Despite these challenges, the experiment continues and the April 2025 transition to exclusive legal supply represents the most significant step. The next 4 years of data will determine whether the model is viable at scale.
The D66 Coalition and What Comes Next
The experiment’s political context has shifted dramatically. Following the February 2026 coalition formation, the Netherlands is governed by the most cannabis-reform-friendly government in its history. D66, the social-liberal party that has long championed cannabis regulation, leads the coalition, with Rob Jetten serving as formateur.

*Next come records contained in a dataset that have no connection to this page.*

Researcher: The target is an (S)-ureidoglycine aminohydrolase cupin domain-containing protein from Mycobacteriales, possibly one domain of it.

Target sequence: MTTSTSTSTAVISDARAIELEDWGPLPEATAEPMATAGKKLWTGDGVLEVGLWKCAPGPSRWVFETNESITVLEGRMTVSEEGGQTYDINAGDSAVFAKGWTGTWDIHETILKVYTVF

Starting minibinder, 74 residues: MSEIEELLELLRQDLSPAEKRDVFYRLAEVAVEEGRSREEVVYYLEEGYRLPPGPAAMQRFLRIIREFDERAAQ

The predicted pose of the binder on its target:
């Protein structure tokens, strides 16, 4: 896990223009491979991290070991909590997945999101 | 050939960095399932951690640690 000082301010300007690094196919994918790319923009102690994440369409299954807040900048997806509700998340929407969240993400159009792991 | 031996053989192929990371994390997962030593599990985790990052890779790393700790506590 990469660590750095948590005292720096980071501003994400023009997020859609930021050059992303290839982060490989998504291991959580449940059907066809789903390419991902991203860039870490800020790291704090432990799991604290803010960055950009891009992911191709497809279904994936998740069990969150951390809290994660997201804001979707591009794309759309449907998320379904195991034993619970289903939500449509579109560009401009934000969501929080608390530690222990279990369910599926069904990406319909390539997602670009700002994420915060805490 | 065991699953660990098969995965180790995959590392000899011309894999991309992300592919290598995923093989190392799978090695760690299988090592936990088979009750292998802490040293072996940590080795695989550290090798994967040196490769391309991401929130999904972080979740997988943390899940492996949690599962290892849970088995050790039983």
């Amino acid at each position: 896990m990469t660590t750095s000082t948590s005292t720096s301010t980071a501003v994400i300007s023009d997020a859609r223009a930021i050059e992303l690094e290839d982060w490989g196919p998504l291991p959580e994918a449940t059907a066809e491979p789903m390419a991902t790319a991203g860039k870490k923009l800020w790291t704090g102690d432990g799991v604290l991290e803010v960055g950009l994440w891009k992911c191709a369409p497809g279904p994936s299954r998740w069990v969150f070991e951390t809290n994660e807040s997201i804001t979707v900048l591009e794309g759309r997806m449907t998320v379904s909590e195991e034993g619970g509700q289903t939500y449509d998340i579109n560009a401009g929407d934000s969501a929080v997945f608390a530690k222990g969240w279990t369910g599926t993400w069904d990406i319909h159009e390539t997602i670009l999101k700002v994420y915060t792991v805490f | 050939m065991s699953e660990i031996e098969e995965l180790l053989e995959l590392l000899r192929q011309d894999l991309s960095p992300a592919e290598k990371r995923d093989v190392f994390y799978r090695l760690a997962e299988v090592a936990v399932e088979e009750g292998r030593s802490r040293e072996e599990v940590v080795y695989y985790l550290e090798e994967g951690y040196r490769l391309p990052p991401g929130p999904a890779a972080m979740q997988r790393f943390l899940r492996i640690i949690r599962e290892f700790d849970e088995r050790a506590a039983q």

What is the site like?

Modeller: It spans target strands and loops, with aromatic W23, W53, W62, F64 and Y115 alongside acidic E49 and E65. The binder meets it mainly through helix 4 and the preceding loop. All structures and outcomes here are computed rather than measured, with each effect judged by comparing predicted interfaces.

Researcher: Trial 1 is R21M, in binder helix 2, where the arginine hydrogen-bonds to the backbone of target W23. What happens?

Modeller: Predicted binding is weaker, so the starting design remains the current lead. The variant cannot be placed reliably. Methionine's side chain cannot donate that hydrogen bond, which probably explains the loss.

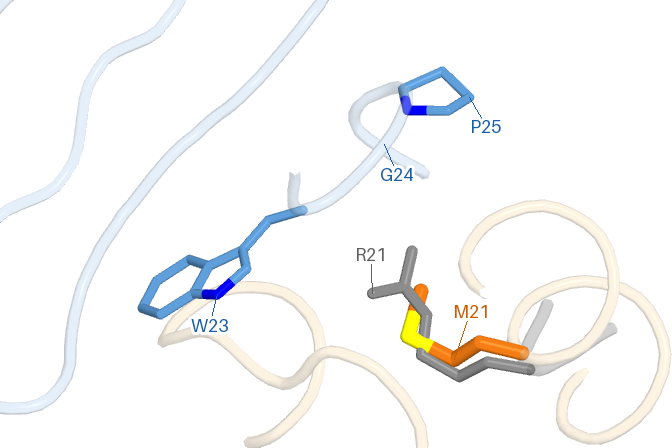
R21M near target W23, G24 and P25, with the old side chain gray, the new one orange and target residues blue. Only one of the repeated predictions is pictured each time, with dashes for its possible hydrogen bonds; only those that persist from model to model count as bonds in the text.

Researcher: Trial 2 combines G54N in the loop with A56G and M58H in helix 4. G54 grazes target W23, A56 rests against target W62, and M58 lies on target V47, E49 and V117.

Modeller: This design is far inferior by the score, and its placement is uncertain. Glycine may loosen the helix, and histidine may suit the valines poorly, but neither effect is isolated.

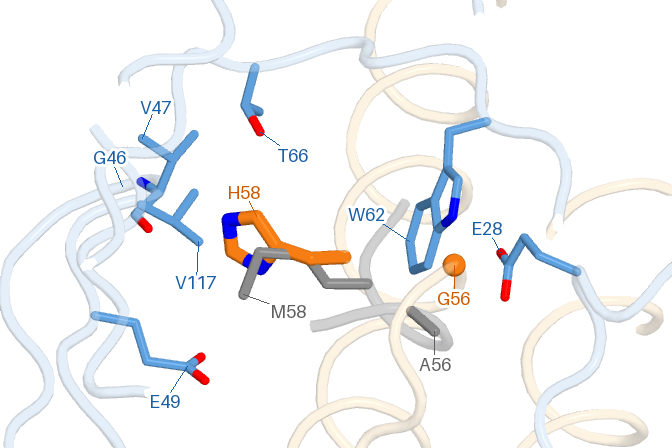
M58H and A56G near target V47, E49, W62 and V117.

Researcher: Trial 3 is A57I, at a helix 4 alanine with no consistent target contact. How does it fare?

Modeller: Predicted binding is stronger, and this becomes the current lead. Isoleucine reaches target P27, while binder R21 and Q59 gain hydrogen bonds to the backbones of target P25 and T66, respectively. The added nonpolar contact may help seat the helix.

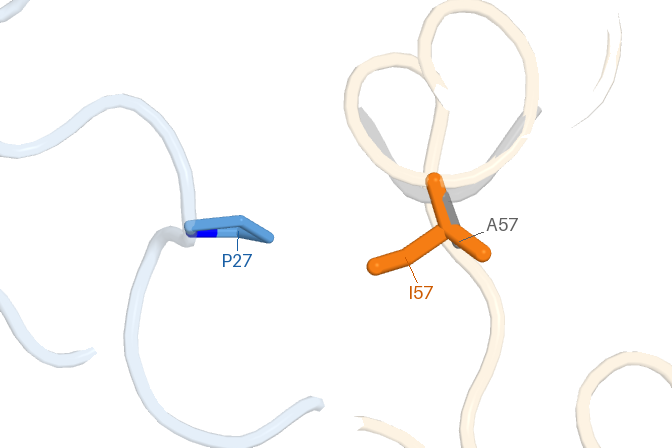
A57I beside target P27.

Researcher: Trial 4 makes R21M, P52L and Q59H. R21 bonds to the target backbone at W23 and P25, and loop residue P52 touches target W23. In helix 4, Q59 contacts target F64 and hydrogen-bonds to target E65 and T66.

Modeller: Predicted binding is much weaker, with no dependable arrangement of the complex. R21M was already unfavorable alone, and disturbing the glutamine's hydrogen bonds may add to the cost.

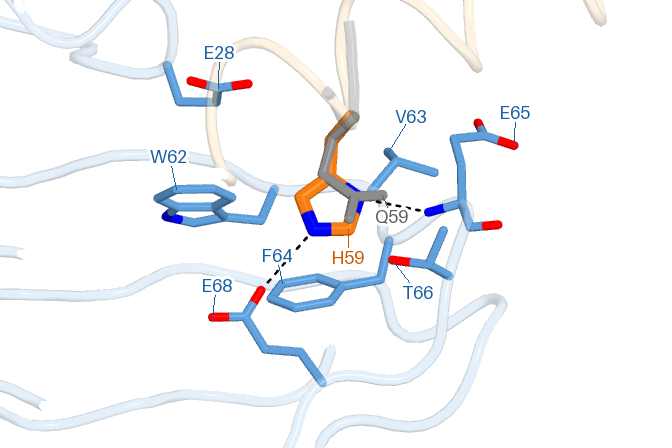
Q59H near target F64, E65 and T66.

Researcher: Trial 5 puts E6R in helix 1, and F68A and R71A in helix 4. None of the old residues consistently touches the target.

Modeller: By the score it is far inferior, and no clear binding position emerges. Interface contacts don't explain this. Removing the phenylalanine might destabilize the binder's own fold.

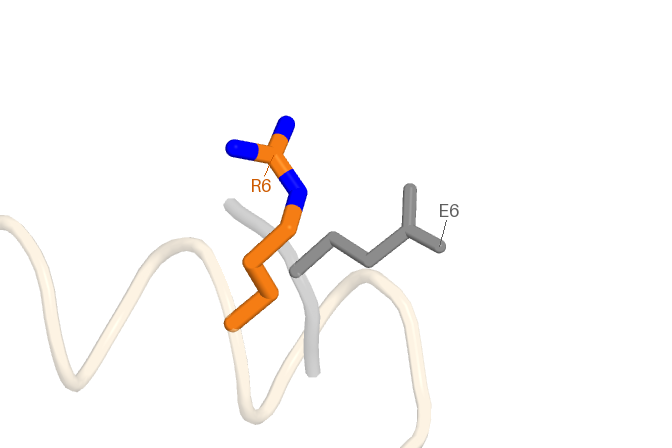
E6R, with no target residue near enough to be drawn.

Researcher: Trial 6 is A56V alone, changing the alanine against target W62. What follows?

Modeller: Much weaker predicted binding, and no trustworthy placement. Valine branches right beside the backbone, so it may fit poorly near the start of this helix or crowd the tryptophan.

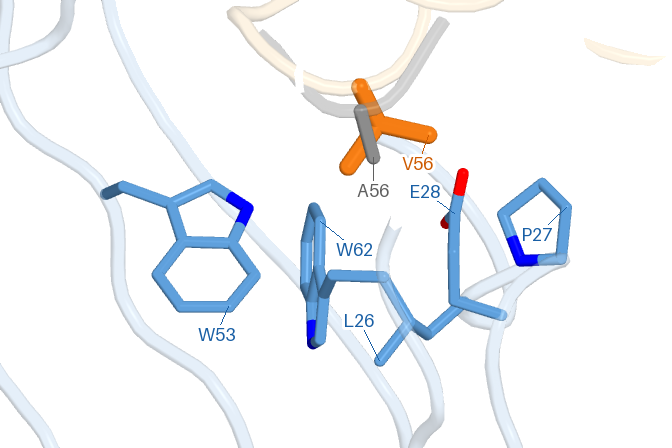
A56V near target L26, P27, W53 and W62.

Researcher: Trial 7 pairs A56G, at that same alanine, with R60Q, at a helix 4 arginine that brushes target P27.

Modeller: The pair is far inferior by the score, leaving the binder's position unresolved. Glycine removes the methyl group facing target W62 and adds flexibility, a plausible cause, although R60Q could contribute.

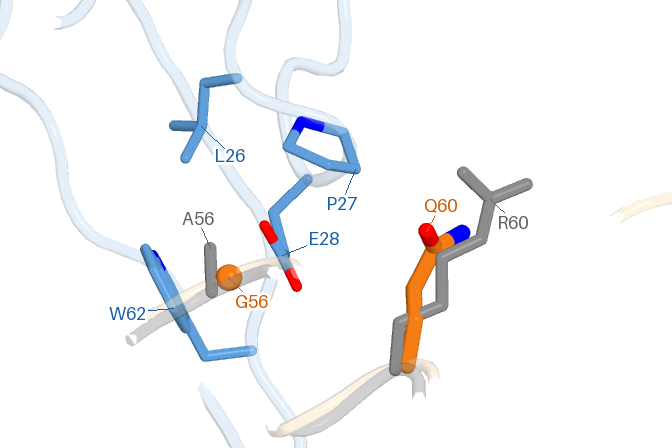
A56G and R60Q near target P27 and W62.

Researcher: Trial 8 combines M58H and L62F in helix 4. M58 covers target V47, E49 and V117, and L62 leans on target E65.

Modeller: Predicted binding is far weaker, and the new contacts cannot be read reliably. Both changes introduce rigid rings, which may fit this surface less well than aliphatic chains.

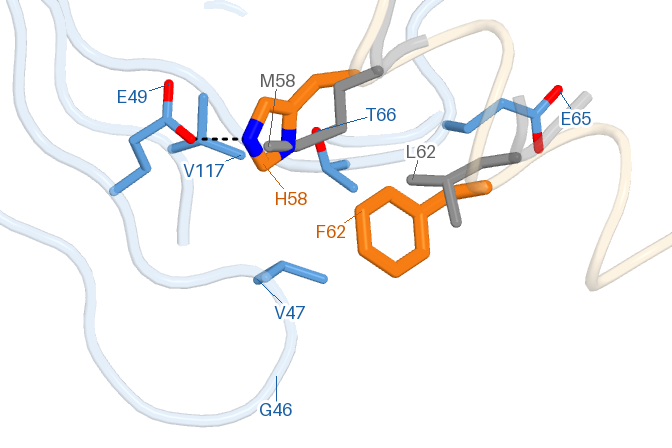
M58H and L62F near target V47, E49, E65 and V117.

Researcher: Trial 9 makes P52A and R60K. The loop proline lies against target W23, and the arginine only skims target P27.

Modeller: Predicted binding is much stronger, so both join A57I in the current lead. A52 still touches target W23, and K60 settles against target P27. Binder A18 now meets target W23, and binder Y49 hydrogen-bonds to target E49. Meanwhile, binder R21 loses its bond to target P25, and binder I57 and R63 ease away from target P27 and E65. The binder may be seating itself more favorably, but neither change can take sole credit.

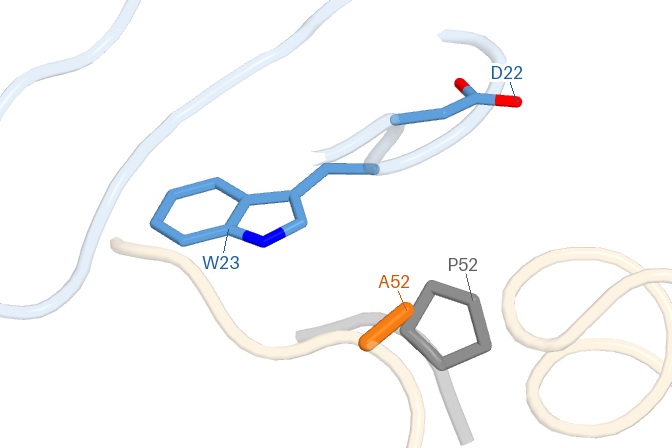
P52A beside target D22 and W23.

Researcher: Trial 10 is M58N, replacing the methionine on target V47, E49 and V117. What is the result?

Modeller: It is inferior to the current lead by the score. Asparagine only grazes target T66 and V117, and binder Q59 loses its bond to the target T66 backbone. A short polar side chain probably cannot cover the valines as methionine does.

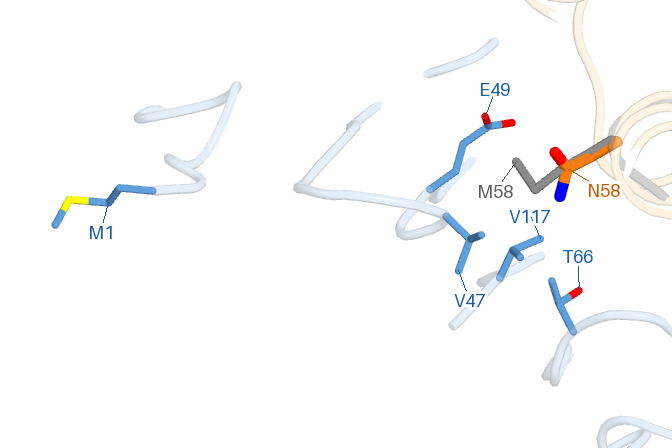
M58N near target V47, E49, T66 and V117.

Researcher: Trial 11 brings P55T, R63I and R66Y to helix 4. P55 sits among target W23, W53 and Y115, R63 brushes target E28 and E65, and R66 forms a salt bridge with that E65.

D66 has historically advocated for:
- Full legalization and regulation of the cannabis supply chain
- Treating cannabis policy as a public health issue rather than a criminal justice issue
- Expanding the experiment to more cities if results are positive
- Ending the front door / back door paradox permanently
This is a dramatic change from previous coalitions. The VVD/CDA/ChristenUnie governments that preceded this coalition ranged from skeptical to actively hostile toward coffeeshop culture. The wietpas debacle of 2012 was driven by these parties.
If the experiment produces positive results under a sympathetic government, the path to full legalization becomes politically viable for the first time. The Netherlands could transition from tolerance to actual legal regulation — potentially resolving the 50-year-old paradox that has defined Dutch drug policy since 1976.
For tourists, the experiment is mostly invisible. The coffeeshops you visit in Centrum, Jordaan, and De Pijp are not part of the experiment and continue operating exactly as before. But the outcome of this experiment may determine whether the coffeeshop system survives, evolves, or is eventually replaced by something entirely new.
The experiment only affects coffeeshops in Amsterdam-Oost and 10 other cities. The vast majority of Amsterdam coffeeshops — including all the famous locations in Centrum, Jordaan, and De Pijp — are not part of the experiment and operate exactly as before. You will not notice any difference during your visit.